Collection entries
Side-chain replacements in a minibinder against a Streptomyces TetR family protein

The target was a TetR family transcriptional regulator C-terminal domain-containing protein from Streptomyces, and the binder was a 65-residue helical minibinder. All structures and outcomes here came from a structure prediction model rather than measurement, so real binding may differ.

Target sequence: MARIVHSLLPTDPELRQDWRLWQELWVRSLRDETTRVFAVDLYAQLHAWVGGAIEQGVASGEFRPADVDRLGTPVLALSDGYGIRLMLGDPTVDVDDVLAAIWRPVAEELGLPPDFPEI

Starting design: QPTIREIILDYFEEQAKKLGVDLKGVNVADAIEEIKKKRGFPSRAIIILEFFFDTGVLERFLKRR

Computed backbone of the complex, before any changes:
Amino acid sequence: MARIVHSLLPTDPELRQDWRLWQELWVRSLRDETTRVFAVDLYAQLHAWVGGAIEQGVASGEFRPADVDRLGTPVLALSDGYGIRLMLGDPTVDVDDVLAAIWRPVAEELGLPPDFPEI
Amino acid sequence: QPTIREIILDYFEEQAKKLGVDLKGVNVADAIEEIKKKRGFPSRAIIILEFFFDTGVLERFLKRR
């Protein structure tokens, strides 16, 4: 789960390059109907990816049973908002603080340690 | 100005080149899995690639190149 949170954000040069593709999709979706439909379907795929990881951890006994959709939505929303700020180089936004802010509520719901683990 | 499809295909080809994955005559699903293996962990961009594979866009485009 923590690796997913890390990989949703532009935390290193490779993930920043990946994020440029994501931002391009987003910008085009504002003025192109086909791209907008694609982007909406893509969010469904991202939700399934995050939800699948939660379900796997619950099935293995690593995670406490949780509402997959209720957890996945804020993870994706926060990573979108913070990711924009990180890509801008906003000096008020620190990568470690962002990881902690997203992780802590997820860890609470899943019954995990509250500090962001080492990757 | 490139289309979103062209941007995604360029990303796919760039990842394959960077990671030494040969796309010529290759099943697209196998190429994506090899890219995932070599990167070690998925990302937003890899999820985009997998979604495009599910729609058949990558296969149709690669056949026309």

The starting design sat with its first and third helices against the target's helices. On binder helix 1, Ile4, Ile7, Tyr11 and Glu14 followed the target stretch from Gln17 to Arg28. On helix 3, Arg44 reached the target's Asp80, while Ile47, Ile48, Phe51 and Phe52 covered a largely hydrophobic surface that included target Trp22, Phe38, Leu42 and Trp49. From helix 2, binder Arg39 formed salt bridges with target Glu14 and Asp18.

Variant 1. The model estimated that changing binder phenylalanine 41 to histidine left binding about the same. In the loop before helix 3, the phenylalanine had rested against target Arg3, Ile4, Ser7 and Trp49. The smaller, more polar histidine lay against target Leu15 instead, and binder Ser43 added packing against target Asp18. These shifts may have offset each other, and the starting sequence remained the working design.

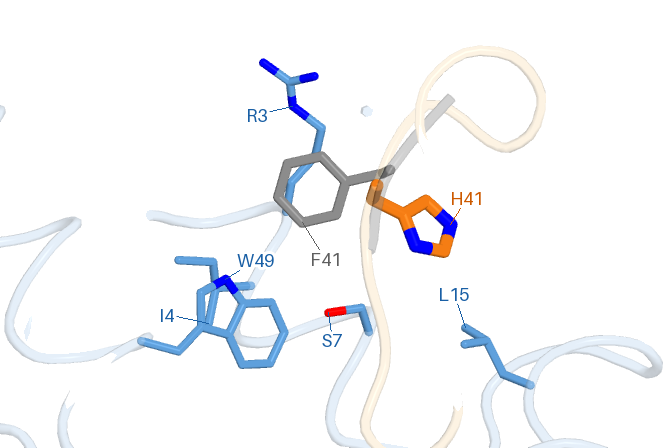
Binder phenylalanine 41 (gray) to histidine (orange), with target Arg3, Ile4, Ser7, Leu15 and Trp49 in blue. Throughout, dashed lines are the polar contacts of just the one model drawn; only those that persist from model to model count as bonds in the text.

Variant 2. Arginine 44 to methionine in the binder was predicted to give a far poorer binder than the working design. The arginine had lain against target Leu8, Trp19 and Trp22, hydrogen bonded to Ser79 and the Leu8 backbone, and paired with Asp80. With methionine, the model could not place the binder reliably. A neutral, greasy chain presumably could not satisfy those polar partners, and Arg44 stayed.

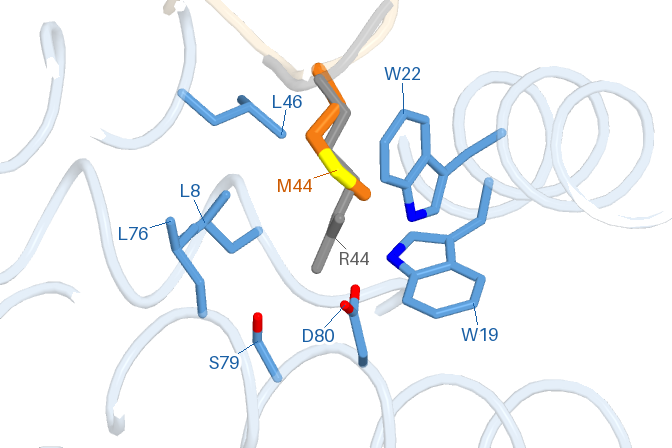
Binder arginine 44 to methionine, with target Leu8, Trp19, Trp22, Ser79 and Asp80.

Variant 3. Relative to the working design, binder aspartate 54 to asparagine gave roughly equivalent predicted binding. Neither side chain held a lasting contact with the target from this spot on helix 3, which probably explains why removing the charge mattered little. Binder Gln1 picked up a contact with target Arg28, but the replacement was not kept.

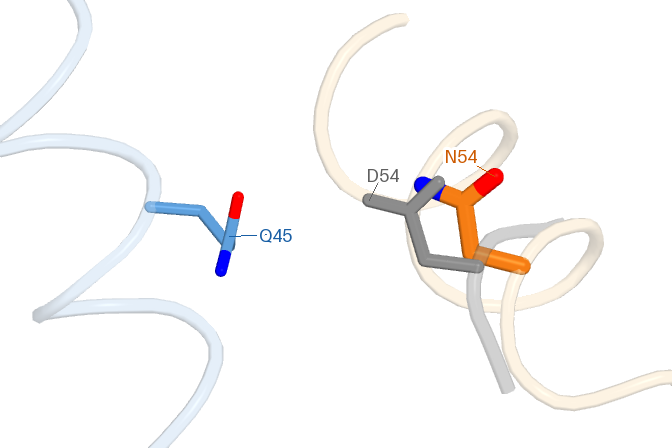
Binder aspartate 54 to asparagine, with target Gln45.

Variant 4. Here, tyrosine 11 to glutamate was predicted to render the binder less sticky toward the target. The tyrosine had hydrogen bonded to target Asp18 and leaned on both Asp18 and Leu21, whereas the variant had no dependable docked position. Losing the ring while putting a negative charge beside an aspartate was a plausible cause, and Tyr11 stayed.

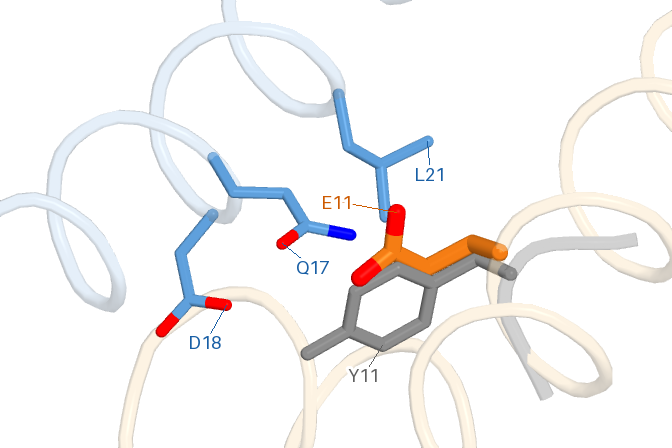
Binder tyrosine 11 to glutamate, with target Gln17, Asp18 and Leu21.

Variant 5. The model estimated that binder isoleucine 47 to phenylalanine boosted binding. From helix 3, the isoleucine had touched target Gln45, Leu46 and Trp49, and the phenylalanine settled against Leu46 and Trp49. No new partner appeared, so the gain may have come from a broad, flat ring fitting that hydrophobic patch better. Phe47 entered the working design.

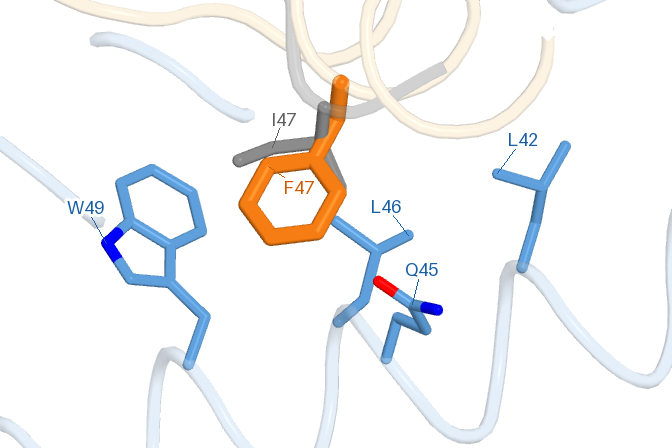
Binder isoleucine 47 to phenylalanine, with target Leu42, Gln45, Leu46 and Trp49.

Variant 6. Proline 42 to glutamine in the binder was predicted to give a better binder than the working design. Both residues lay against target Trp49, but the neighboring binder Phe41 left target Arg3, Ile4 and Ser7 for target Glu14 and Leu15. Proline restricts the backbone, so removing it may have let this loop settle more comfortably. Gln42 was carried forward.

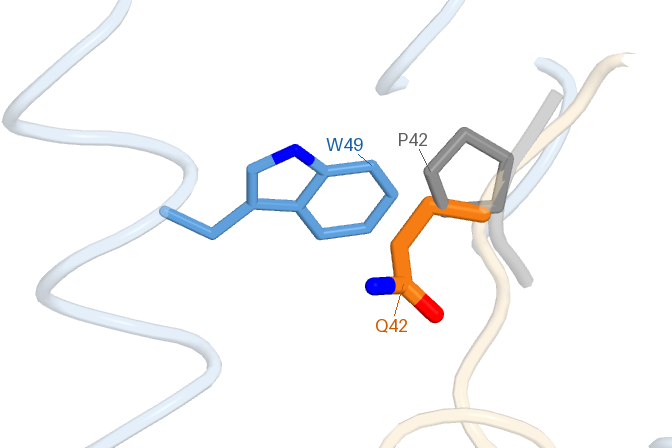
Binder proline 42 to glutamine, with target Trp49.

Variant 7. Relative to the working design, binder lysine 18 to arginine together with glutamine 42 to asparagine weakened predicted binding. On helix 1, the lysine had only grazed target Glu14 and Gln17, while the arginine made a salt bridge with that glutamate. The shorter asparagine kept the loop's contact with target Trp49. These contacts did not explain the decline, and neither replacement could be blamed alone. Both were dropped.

> _What the exercise asks_:
With the pictures omitted, print the lines above exactly, beginning at the line with "Variant 3. Relative" and going on through the line with "Variant 6. Proline".

> _Response area_:
Variant 3. Relative to the working design, binder aspartate 54 to asparagine gave roughly equivalent predicted binding. Neither side chain held a lasting contact with the target from this spot on helix 3, which probably explains why removing the charge mattered little. Binder Gln1 picked up a contact with target Arg28, but the replacement was not kept.

Binder aspartate 54 to asparagine, with target Gln45.

Variant 4. Here, tyrosine 11 to glutamate was predicted to render the binder less sticky toward the target. The tyrosine had hydrogen bonded to target Asp18 and leaned on both Asp18 and Leu21, whereas the variant had no dependable docked position. Losing the ring while putting a negative charge beside an aspartate was a plausible cause, and Tyr11 stayed.

Binder tyrosine 11 to glutamate, with target Gln17, Asp18 and Leu21.

Variant 5. The model estimated that binder isoleucine 47 to phenylalanine boosted binding. From helix 3, the isoleucine had touched target Gln45, Leu46 and Trp49, and the phenylalanine settled against Leu46 and Trp49. No new partner appeared, so the gain may have come from a broad, flat ring fitting that hydrophobic patch better. Phe47 entered the working design.

Binder isoleucine 47 to phenylalanine, with target Leu42, Gln45, Leu46 and Trp49.

Variant 6. Proline 42 to glutamine in the binder was predicted to give a better binder than the working design. Both residues lay against target Trp49, but the neighboring binder Phe41 left target Arg3, Ile4 and Ser7 for target Glu14 and Leu15. Proline restricts the backbone, so removing it may have let this loop settle more comfortably. Gln42 was carried forward.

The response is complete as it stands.